[Collection entries]
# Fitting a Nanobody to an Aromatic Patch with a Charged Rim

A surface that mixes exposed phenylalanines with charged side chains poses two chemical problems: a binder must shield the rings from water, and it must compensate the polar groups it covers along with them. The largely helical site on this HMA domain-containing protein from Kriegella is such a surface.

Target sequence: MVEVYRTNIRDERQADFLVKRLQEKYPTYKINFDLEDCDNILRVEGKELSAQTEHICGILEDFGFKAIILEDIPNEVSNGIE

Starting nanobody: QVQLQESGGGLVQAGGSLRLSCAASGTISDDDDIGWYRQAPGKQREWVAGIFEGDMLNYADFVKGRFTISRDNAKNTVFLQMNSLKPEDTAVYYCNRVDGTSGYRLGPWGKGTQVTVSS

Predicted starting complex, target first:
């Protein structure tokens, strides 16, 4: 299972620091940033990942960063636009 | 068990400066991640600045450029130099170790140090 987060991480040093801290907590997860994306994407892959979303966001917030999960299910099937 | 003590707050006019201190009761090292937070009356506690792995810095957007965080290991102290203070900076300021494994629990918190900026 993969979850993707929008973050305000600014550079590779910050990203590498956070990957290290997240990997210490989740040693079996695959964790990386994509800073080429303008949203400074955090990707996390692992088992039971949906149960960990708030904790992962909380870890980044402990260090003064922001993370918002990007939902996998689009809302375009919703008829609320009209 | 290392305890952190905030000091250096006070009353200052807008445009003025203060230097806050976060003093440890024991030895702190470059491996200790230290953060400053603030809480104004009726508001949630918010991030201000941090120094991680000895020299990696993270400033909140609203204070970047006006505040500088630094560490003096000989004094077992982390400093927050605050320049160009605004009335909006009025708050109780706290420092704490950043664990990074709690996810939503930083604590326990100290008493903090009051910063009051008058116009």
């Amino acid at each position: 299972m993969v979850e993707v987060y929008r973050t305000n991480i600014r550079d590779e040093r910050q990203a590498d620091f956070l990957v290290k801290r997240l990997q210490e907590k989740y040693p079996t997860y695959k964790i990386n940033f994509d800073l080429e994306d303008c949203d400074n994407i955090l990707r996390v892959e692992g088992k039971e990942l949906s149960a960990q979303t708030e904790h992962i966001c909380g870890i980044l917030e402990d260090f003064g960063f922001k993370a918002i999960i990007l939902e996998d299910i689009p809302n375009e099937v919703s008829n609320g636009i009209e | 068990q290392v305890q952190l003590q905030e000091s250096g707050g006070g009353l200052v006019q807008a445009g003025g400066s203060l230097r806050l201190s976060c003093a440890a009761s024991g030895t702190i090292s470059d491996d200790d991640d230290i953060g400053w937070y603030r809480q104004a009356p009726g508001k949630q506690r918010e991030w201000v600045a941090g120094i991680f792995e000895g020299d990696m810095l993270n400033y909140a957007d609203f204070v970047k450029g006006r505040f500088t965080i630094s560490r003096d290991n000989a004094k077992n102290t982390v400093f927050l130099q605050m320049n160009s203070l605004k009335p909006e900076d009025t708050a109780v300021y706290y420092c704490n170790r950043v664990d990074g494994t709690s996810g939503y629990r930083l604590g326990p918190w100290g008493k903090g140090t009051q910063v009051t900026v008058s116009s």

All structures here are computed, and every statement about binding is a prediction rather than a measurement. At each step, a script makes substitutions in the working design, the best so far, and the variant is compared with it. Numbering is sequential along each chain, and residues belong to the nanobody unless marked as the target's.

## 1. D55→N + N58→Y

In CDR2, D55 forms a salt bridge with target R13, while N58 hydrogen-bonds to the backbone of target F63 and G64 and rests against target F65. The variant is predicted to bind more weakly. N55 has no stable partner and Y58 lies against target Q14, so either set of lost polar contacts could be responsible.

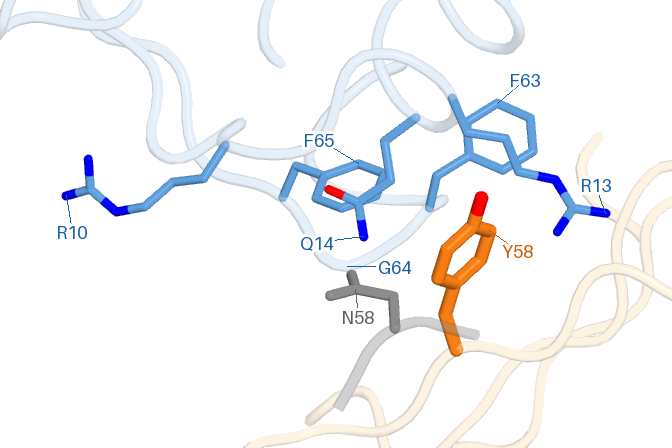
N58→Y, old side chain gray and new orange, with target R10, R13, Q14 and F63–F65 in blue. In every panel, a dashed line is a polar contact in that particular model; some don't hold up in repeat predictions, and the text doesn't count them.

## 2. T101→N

---

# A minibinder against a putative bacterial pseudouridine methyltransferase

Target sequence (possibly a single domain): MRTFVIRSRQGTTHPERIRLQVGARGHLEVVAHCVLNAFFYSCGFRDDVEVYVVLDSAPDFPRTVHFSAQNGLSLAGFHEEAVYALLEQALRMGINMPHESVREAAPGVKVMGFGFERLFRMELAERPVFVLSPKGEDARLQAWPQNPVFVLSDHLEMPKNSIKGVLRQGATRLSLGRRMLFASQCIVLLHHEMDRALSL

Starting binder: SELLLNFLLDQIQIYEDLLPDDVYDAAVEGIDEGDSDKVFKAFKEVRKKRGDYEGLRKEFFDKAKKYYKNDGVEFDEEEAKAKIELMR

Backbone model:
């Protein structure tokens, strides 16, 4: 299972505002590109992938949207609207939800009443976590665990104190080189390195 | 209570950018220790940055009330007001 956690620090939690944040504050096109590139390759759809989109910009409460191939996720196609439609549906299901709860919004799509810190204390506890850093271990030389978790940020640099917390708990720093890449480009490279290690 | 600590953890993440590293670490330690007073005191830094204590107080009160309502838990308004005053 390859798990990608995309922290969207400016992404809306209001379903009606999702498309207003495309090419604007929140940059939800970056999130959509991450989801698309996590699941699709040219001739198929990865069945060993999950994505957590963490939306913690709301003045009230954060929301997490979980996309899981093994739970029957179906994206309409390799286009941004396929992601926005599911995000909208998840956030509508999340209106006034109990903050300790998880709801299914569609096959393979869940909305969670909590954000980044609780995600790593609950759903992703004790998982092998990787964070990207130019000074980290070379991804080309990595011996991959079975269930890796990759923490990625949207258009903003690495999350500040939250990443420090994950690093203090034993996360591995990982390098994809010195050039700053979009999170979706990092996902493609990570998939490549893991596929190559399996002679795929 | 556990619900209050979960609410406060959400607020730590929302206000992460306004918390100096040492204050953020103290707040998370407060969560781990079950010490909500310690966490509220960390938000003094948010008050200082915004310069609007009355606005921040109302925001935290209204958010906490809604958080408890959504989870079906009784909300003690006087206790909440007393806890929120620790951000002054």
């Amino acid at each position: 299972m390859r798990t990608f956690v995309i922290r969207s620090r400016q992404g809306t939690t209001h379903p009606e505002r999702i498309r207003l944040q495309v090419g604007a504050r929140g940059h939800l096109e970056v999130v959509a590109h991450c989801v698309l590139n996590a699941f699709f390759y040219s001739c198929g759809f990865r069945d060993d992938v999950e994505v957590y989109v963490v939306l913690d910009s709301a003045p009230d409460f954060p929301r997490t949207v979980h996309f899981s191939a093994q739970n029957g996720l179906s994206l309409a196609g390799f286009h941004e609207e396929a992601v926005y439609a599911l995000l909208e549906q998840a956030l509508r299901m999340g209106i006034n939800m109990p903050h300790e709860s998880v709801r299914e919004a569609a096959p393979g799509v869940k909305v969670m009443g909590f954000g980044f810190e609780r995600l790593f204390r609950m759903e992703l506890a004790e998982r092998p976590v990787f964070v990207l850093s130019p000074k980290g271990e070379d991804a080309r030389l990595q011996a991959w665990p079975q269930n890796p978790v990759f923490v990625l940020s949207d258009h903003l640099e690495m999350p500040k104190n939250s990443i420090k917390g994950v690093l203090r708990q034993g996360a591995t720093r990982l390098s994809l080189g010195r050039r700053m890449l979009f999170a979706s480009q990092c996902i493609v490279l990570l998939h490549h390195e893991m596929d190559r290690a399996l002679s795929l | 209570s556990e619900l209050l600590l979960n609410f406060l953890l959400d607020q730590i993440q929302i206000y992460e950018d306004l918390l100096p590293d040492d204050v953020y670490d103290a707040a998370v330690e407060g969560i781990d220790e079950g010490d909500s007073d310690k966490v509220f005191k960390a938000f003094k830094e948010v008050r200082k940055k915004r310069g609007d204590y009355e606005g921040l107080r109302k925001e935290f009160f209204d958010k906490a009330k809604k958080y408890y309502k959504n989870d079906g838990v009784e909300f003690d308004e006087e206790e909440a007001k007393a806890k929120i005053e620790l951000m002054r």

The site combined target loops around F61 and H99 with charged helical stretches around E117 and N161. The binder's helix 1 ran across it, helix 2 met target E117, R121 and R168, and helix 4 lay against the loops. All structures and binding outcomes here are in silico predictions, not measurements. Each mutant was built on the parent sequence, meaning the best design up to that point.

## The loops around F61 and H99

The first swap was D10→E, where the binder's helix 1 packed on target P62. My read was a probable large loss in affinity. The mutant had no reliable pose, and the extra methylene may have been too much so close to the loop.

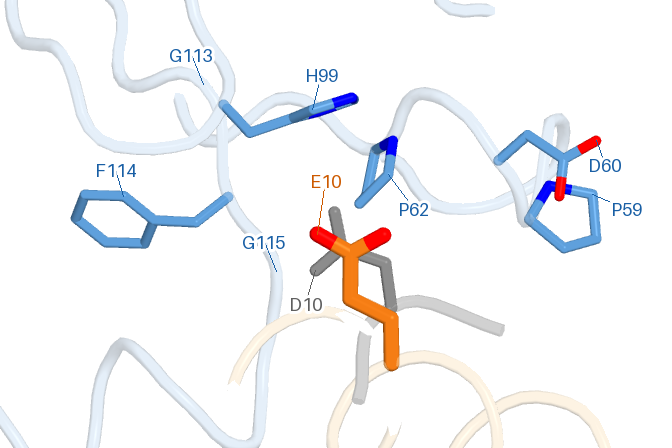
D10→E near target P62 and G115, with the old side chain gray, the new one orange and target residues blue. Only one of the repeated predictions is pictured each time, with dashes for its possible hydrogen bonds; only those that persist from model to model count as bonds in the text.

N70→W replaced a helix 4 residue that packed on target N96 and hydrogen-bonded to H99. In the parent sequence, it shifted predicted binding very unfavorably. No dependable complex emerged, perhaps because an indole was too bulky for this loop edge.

**TASK TO COMPLETE**
Within the entries above, find the string "complex" and return each line that holds it.

**RESPONSE TO THIS EXERCISE**
Predicted starting complex, target first:
N70→W replaced a helix 4 residue that packed on target N96 and hydrogen-bonded to H99. In the parent sequence, it shifted predicted binding very unfavorably. No dependable complex emerged, perhaps because an indole was too bulky for this loop edge.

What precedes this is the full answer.